What You See in CUR 2.0
With IAM principal data enabled on your data export, CUR 2.0 rows for Bedrock inference include both the caller identity and the tags attached to that identity or session.
| line_item_iam_principal | line_item_usage_type | line_item_unblended_cost | tags |
|---|
| arn:aws:iam::123456789012:user/alice | USE1-Claude4.6Sonnet-input-tokens | $0.069 | {"iamPrincipal/team":"ds"} |
| arn:aws:iam::123456789012:user/alice | USE1-Claude4.6Sonnet-output-tokens | $0.214 | {"iamPrincipal/team":"ds"} |
| arn:aws:sts::123456789012:assumed-role/AppRole/session-123 | USE1-Claude4.6Opus-input-tokens | $0.198 | {"iamPrincipal/project":"chatbot"} |
The line_item_usage_type column continues to encode region, model, and token direction, so you can slice spend by any combination of caller, model, and direction.
Identity Shapes Supported
| How Bedrock Was Called | Value in line_item_iam_principal |
|---|
| IAM user | …user/alice |
| Bedrock API key (backed by an IAM user) | …user/BedrockAPIKey-234s |
| IAM role assumed by an application (Lambda, EC2, ECS, EKS) | …assumed-role/AppRole/session-name |
| Federated user from an IdP (Okta, Entra ID, Auth0, Cognito) | …assumed-role/Role/user@acme.org |
4. Prerequisites and One-Time Setup
Before attribution appears in your reports, complete these one-time steps.
Step 1 — Enable IAM Principal Data in CUR 2.0
The line_item_iam_principal column is opt-in per data export configuration.
- Open the AWS Billing and Cost Management console.
- Navigate to Data Exports and select your CUR 2.0 export (or create a new one).
- In the data export configuration, enable IAM principal data.
- Save the configuration.
New exports will include the line_item_iam_principal column going forward.
Step 2 — Plan Your Tagging Strategy
Decide which business dimensions you want to aggregate by.
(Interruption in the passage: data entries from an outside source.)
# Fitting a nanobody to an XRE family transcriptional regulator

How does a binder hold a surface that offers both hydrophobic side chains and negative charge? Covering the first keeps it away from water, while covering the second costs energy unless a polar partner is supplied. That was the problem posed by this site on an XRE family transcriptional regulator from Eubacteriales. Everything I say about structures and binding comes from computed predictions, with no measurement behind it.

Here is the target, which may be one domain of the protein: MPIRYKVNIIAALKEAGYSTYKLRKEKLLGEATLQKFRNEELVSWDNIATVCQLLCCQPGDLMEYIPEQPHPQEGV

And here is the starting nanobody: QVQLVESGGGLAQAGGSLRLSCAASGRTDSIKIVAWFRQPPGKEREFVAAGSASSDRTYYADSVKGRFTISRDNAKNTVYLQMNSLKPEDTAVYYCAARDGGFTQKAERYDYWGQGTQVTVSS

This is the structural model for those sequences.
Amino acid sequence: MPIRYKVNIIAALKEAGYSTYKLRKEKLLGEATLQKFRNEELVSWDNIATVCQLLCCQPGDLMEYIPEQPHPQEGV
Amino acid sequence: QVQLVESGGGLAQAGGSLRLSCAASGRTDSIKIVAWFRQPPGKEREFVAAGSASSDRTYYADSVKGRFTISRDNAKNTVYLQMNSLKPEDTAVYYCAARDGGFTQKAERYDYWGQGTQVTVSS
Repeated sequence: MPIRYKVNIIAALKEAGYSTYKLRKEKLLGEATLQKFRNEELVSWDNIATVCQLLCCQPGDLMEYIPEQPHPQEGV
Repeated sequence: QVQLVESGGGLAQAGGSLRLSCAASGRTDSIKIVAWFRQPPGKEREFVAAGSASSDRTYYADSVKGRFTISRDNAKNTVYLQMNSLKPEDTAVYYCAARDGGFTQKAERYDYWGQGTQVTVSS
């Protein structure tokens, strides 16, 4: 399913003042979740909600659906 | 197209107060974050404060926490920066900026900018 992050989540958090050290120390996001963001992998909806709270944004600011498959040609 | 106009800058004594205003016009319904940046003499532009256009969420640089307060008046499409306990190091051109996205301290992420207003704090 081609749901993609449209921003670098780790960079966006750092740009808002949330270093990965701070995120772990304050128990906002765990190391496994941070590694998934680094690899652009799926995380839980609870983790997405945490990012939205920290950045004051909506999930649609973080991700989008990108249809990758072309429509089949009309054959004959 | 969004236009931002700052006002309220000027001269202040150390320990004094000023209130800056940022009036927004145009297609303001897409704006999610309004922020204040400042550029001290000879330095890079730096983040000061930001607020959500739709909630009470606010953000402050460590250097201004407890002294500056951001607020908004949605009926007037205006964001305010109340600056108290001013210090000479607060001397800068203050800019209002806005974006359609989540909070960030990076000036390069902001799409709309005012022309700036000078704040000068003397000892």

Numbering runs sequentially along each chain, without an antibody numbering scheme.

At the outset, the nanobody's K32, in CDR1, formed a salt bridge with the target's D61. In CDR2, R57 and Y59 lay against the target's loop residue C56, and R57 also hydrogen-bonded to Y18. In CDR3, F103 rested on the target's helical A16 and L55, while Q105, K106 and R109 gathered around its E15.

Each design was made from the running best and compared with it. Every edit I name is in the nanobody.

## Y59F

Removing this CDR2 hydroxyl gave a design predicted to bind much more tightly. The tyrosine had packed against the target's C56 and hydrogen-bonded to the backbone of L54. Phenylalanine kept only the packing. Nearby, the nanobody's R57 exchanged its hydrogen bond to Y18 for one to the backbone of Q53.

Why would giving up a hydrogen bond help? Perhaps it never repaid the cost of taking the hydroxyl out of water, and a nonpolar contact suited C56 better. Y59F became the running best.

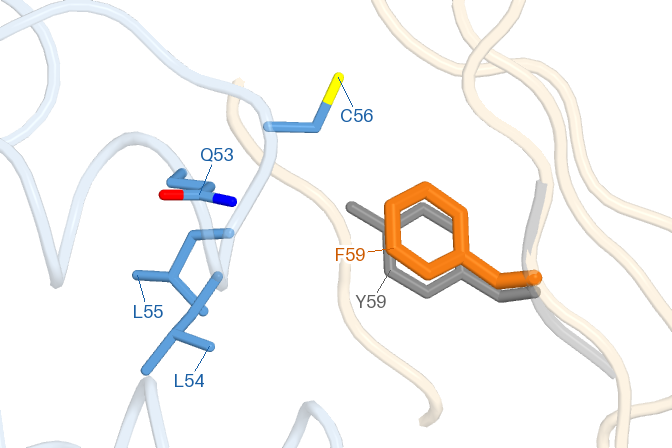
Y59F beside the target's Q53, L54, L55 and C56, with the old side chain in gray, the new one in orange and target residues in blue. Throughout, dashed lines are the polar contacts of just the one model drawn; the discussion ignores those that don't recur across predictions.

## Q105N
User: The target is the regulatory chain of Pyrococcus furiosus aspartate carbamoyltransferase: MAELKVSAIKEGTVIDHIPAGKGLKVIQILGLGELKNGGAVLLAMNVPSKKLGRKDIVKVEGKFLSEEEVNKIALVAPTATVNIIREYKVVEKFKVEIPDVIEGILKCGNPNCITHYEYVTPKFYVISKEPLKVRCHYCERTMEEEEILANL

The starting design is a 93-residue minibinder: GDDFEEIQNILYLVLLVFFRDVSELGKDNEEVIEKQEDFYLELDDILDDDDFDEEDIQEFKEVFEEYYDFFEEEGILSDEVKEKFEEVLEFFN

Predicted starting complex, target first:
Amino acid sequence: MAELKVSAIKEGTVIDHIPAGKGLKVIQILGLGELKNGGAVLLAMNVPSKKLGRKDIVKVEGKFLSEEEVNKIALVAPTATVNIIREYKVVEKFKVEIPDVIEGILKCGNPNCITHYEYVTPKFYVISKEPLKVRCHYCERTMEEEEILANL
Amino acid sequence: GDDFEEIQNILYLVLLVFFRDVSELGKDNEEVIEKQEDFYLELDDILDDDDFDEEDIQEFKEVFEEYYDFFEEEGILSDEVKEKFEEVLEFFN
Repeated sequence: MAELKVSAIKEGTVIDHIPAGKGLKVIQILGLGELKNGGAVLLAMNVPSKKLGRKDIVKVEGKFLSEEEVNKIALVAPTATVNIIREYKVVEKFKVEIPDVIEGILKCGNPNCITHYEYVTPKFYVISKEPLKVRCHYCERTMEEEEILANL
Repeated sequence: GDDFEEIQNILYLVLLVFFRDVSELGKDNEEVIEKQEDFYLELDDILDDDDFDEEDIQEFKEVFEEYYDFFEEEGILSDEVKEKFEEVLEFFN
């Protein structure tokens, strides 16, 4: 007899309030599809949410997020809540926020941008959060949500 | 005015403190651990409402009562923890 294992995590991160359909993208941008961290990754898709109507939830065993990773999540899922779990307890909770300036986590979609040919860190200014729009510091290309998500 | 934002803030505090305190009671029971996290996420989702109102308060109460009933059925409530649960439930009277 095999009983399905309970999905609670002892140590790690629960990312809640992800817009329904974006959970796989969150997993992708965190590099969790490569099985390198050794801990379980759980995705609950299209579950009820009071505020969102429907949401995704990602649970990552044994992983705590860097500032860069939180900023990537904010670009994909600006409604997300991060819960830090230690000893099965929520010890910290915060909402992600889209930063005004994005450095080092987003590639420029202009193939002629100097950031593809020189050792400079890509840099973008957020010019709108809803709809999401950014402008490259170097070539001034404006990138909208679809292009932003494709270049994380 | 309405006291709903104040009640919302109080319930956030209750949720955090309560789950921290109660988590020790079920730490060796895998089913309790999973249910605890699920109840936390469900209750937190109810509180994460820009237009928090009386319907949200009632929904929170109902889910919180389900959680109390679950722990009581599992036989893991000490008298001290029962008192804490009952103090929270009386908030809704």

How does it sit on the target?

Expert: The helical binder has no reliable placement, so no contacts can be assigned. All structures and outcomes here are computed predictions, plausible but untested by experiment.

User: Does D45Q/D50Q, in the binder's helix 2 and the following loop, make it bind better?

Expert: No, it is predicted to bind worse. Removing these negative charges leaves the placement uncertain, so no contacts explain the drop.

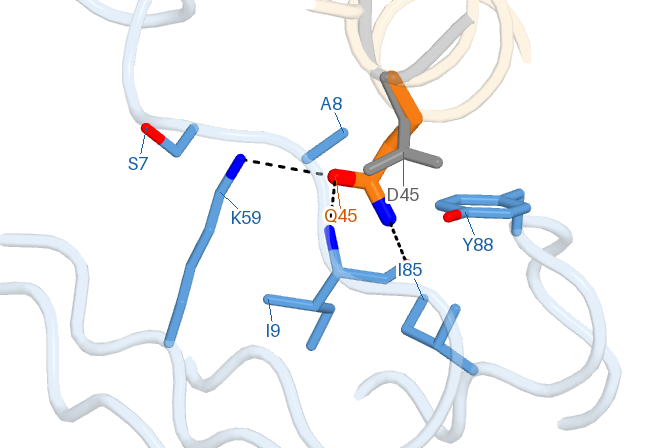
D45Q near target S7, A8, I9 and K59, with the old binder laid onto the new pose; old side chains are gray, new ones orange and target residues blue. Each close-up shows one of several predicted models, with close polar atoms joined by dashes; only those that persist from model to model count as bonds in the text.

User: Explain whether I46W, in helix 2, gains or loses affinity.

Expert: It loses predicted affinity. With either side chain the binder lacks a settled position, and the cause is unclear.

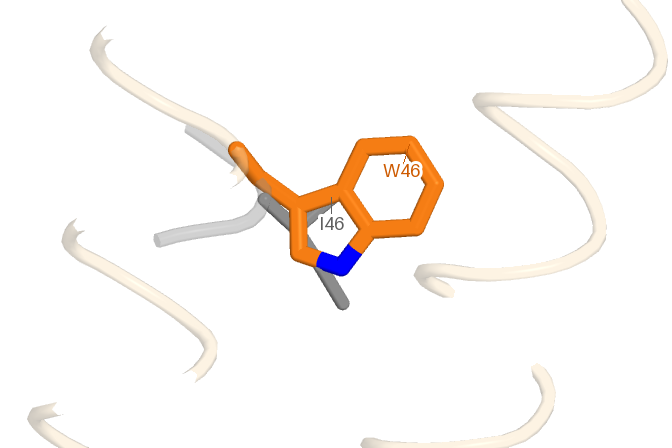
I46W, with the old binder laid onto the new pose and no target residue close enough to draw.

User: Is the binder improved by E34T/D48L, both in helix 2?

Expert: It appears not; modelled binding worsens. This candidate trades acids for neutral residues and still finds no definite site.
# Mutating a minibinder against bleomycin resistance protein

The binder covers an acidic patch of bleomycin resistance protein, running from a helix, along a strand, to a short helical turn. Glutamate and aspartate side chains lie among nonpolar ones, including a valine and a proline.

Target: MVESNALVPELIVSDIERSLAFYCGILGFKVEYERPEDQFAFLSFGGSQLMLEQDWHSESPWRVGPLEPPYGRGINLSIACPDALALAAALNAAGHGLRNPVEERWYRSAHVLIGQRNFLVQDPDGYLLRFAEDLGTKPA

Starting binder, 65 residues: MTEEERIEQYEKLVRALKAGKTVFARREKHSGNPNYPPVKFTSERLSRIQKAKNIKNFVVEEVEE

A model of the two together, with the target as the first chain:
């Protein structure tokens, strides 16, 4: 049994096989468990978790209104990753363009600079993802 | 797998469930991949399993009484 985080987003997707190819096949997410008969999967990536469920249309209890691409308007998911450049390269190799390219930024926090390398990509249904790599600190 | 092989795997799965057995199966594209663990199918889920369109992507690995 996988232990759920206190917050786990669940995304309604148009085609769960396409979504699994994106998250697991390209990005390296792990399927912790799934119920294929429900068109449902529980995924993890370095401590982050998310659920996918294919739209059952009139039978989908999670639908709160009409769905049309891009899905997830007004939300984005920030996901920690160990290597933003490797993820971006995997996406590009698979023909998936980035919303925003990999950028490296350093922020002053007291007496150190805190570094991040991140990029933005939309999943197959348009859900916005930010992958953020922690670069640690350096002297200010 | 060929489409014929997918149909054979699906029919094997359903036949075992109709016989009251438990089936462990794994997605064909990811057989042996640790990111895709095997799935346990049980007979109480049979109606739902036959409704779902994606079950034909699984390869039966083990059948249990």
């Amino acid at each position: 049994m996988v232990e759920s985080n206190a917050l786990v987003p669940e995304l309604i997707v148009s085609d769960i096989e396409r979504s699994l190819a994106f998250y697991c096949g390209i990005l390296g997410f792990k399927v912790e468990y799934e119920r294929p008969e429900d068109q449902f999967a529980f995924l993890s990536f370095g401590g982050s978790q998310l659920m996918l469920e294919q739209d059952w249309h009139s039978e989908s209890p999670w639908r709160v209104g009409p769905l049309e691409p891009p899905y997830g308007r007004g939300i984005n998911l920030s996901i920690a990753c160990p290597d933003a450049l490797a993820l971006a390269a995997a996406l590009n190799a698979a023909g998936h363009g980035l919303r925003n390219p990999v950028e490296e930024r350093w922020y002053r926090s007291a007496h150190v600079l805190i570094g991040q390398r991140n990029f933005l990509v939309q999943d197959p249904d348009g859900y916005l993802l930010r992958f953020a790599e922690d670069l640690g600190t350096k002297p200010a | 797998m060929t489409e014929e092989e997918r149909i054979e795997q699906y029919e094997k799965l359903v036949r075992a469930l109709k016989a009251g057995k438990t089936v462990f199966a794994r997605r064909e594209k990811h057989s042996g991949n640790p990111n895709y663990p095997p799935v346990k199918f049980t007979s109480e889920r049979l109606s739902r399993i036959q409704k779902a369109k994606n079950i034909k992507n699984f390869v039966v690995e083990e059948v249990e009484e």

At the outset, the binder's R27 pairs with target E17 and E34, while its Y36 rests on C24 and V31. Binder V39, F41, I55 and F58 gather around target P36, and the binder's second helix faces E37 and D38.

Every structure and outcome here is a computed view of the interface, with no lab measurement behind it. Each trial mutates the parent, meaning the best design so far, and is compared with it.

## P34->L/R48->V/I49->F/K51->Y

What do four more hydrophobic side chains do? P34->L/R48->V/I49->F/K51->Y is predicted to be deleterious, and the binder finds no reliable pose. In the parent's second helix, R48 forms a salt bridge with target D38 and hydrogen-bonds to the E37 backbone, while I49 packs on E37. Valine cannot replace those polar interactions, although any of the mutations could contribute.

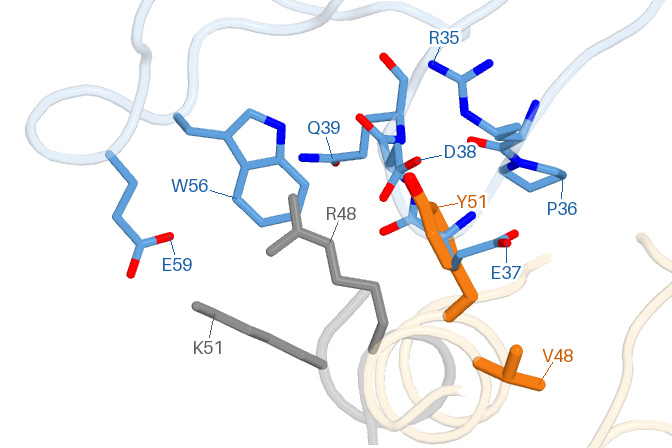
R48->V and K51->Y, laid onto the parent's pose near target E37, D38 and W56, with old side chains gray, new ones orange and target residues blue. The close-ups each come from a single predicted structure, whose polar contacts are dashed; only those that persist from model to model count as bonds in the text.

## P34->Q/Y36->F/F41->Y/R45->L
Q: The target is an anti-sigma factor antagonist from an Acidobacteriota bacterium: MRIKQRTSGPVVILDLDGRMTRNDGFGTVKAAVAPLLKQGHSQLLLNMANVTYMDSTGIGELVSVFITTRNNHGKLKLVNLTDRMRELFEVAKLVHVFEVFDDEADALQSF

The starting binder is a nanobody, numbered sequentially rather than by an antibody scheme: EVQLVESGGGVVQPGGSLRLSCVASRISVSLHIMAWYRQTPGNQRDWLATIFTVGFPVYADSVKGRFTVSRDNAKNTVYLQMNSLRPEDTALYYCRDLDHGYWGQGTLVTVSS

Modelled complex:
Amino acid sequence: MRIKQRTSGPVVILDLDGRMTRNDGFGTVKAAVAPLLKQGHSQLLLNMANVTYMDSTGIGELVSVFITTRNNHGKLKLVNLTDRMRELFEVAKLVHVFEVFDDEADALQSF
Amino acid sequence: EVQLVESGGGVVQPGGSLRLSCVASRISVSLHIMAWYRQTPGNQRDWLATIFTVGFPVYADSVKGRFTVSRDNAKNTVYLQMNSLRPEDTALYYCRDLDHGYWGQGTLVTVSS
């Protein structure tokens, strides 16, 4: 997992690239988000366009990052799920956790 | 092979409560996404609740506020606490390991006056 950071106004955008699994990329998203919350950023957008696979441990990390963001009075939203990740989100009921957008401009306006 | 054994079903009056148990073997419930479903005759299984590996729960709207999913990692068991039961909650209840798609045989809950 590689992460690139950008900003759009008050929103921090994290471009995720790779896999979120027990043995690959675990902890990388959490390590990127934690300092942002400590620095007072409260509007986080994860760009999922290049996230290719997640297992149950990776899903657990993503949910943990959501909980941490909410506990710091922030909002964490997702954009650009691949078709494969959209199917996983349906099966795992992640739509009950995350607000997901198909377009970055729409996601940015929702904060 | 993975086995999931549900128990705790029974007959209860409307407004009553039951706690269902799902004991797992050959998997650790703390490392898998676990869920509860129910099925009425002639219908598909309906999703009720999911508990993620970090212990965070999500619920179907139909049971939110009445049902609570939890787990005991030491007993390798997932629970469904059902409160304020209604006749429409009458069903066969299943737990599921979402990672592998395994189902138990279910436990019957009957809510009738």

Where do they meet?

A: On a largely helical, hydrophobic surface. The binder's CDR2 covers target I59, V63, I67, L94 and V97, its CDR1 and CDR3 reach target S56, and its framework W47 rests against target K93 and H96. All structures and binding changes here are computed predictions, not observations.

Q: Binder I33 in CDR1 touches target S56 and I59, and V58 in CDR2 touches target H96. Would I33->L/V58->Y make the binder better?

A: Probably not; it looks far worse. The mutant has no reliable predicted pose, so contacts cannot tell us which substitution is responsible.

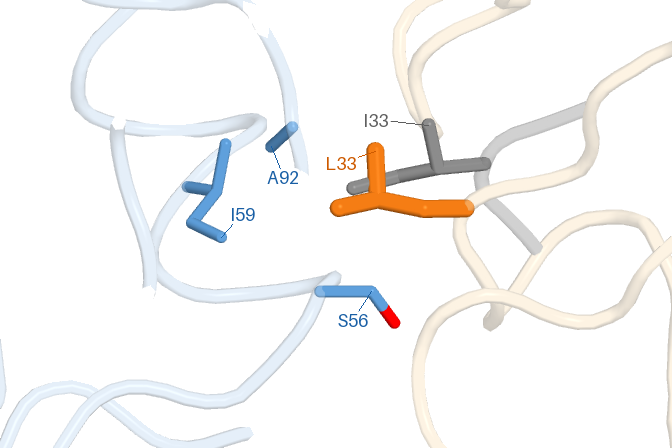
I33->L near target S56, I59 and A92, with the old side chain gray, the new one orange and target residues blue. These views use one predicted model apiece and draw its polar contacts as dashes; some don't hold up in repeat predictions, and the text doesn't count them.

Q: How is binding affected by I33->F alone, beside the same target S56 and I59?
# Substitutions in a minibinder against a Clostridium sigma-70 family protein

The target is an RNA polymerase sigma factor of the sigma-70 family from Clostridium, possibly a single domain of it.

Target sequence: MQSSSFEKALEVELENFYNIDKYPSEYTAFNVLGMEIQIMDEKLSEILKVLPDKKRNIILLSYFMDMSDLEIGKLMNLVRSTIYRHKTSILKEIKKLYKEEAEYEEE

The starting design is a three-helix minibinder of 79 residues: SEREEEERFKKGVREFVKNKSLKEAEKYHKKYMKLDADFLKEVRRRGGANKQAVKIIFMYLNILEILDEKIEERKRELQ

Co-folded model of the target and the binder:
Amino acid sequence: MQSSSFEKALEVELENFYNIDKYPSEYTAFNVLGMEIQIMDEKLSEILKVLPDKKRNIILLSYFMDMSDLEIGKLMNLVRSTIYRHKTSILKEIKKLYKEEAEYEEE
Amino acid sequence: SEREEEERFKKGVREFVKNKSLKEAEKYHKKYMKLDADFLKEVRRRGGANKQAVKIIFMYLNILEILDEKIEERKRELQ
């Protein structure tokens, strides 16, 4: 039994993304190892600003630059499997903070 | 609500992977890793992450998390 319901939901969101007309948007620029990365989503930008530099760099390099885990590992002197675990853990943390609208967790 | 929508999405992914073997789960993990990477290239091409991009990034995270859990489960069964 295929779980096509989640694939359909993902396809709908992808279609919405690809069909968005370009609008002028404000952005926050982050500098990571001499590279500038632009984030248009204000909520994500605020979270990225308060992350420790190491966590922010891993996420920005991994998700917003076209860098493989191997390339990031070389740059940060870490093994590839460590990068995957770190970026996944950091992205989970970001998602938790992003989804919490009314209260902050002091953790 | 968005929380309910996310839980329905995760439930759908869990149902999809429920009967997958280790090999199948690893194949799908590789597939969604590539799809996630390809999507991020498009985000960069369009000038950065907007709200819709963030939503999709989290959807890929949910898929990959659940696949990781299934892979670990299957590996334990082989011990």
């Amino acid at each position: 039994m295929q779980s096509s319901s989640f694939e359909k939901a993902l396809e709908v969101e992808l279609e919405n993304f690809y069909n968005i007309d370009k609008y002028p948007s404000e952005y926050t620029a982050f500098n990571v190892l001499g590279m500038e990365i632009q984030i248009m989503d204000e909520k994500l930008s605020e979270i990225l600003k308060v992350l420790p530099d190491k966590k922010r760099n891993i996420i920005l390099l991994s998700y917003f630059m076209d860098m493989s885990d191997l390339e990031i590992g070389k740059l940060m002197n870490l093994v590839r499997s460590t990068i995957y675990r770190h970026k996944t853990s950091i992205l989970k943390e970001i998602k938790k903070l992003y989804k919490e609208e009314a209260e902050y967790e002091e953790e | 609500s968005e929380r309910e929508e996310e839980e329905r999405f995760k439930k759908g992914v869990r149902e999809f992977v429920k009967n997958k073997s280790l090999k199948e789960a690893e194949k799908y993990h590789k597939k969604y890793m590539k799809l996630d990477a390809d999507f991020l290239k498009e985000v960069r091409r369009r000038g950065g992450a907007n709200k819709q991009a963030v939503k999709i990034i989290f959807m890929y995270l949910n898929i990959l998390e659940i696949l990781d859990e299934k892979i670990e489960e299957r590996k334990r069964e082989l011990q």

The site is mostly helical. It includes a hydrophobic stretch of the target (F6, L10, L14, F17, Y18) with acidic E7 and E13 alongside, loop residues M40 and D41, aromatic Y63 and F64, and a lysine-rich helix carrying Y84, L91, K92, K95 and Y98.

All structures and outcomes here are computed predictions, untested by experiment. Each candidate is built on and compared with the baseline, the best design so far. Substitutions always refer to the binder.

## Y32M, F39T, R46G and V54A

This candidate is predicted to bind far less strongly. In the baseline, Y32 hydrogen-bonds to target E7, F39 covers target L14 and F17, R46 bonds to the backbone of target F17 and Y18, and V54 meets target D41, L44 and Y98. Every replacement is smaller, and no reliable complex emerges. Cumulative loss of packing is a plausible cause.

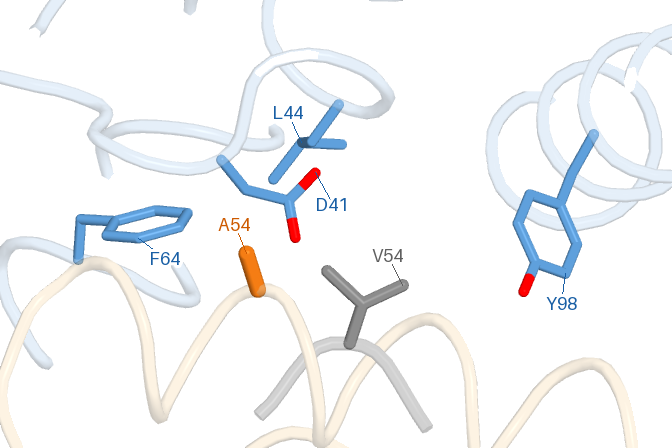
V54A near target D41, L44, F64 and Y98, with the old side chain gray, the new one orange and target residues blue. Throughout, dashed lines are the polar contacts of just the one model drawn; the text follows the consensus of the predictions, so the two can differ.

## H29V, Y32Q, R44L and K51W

Common choices:
team — data-science, engineering, marketing
cost-center — finance codes for internal chargeback
environment — dev, staging, prod
Fewer, well-governed tags outperform many ad-hoc tags. Refer to AWS's tagging best practices when designing your schema.
Step 3 — Activate Cost Allocation Tags
After your tags appear on at least one Bedrock request (allow up to 24 hours after first use):
- Open the AWS Billing console.
- Navigate to Cost allocation tags.
- Under the IAM category, locate the tags you have applied (they appear with the
iamPrincipal/ prefix).
- Select them and choose Activate.
Alternatively, use the UpdateCostAllocationTagsStatus API for automation.
Activated tags appear in CUR 2.0 and Cost Explorer within 24–48 hours.